A successful combination of two synchrotron techniques
Synchrotron powder X-ray diffraction was employed to obtain the structure of the high-pressure phase at the Shanghai Synchrotron Radiation Facility (SSRF, BL15U1 beamline) using an x-ray wavelength of 0.6199 Å. FTIR micro-spectroscopy measurements were performed at MIRAS beamline of the ALBA Synchrotron. Calculations of the total energy were performed within the framework of the density functional theory and the projector-augmented wave (PAW) method as implemented in the Vienna ab initio simulations package (VASP).
The interest of this study that is the first experiment performed at MIRAS in extreme conditions (high pressure) using a bolometer detector optimized for operation in a range covering the Far-infrared spectral region (660-100 cm-1), illustrating the synergy of infrared microspectroscopy with other available techniques at ALBA, in particular at MSPD beamline, as a complementary analytical method. It has to be highlighted that infrared measurements at high pressure provide a non-intrusive method to get further structural insights on phase transitions and also to characterize the electronic properties of materials. These results will pave the way for further joint experiments using the two beamlines as complementary techniques in this field of research.
Metal iodates and high-pressure research
The family of metal iodates has been extensively studied at ambient pressure because of their dielectric, magnetic or nonlinear optical properties. Many of them have been also studied for the reason that they are superionic conductors. Such properties make them excellent barocaloric materials, very promising for the development of eco-friendly solid-state cooling technologies.
On the other hand, numerous iodates are fascinating because they have IO3 units with lone-pair orbitals, which give materials particular characteristics.
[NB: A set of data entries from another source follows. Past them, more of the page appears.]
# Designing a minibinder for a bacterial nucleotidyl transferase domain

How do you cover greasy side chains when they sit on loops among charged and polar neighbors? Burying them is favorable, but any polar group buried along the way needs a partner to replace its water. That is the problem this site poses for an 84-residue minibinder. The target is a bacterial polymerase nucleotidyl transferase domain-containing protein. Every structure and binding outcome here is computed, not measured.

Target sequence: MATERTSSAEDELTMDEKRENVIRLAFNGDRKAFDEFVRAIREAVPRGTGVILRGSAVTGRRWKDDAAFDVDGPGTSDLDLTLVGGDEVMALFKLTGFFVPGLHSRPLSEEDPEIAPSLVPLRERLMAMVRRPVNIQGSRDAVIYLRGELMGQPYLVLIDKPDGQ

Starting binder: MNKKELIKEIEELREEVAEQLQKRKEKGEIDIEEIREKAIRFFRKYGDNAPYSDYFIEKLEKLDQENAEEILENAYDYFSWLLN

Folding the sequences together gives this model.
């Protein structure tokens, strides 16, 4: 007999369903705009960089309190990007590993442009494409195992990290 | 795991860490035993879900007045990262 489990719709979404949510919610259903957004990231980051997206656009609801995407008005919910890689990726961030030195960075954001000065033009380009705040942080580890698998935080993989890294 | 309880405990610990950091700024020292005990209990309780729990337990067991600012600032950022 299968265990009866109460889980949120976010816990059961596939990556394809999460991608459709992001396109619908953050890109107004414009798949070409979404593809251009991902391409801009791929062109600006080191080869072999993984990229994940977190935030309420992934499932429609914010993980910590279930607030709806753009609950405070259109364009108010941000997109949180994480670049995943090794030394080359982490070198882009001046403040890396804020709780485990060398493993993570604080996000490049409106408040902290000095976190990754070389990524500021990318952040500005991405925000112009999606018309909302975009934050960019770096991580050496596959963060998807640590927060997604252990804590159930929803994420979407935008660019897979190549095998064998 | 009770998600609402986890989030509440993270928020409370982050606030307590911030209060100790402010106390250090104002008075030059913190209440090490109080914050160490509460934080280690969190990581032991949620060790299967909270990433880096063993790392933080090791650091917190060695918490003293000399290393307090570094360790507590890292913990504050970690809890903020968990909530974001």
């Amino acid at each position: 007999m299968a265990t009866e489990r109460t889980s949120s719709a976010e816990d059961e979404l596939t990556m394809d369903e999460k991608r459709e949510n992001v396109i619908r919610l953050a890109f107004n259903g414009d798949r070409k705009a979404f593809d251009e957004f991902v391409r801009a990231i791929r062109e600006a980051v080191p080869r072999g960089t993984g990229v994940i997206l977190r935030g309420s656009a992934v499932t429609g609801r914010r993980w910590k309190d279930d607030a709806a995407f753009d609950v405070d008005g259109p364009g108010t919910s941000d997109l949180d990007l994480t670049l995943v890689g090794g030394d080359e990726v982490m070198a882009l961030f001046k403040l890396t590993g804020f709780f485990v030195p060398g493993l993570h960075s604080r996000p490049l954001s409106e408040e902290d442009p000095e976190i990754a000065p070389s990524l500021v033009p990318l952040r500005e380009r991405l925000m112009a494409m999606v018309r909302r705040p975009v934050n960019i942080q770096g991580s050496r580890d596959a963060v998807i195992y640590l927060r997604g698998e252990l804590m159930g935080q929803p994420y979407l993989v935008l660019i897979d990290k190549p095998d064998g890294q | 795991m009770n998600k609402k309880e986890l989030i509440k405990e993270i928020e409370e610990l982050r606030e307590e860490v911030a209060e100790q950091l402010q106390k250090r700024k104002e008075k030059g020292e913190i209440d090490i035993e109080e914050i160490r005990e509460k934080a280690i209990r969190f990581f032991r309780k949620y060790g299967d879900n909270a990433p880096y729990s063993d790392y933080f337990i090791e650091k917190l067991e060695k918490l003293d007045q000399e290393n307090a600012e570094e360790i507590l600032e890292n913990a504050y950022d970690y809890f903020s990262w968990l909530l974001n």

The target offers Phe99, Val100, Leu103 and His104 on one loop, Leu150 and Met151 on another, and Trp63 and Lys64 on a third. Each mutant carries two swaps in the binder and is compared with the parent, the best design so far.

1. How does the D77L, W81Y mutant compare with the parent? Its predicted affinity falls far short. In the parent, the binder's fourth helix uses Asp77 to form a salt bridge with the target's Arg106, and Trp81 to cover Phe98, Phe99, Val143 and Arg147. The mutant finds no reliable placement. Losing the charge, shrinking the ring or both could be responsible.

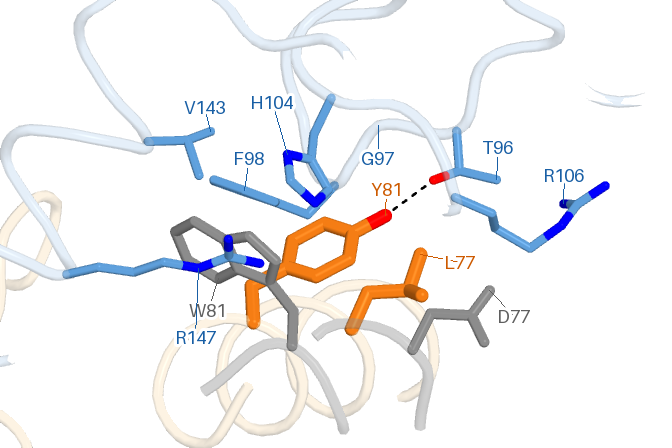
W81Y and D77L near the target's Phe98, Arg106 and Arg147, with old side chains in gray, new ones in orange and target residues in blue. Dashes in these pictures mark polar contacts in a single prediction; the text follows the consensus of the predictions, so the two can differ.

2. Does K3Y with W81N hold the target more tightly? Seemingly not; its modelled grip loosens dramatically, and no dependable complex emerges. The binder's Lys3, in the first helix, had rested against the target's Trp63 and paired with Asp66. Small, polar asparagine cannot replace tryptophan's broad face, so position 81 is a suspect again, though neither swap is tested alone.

High-pressure research is known to be an efficient tool to determine the characteristics of materials. In general, high-pressure reduces the interatomic distances in materials in a controlled manner, which results in significant changes of the physical and chemical characteristics. The discoveries in high-pressure research include multiple structural phase transitions which trigger interesting phenomena like metallization or superconductivity. However, the high-pressure behavior of metal iodates can be extremely complex and should be further studied for the better understanding of the high-pressure behavior of this family of compounds.
In particular, the interest on Fe(IO3)3 in this work comes from the fact described above, and also from the circumstance that its crystal structure contains zeolitic-like channels, which could lead to an interesting high-pressure behavior.
The study has been designed and coordinated by Daniel Errandonea from the University of Valencia in collaboration with Catalin Popescu from MSPD beamline and Ibraheem Yousef from MIRAS beamline of ALBA. The studied is part of the Ph.D. thesis of Akung Liang at University of Valencia. It involves the collaboration of A. Muñoz and P. Rodriguez-Hernandez from Universidad de la Laguna, who run computing simulations, S. Rahman and H. Saqib from Center for High Pressure Science and Technology Advanced Research (Shangai) and an industrial collaborator, G. Nénert, from Malvern Panalytical, who prepared the samples and contribute with X-rays diffraction.
Reference: Akun Liang, Saqib Rahman, Hajra Saqib, Placida Rodriguez-Hernandez, Alfonso Muñoz, Gwilherm Nénert, Ibraheem Yousef, Catalin Popescu, Daniel Errandonea. First-Order Isostructural Phase Transition Induced by High Pressure in Fe(IO3)3 Journal of Physical Chemistry C (2020). 124, 16, 8669–8679. DOI: 10.1021/acs.jpcc.0c02080.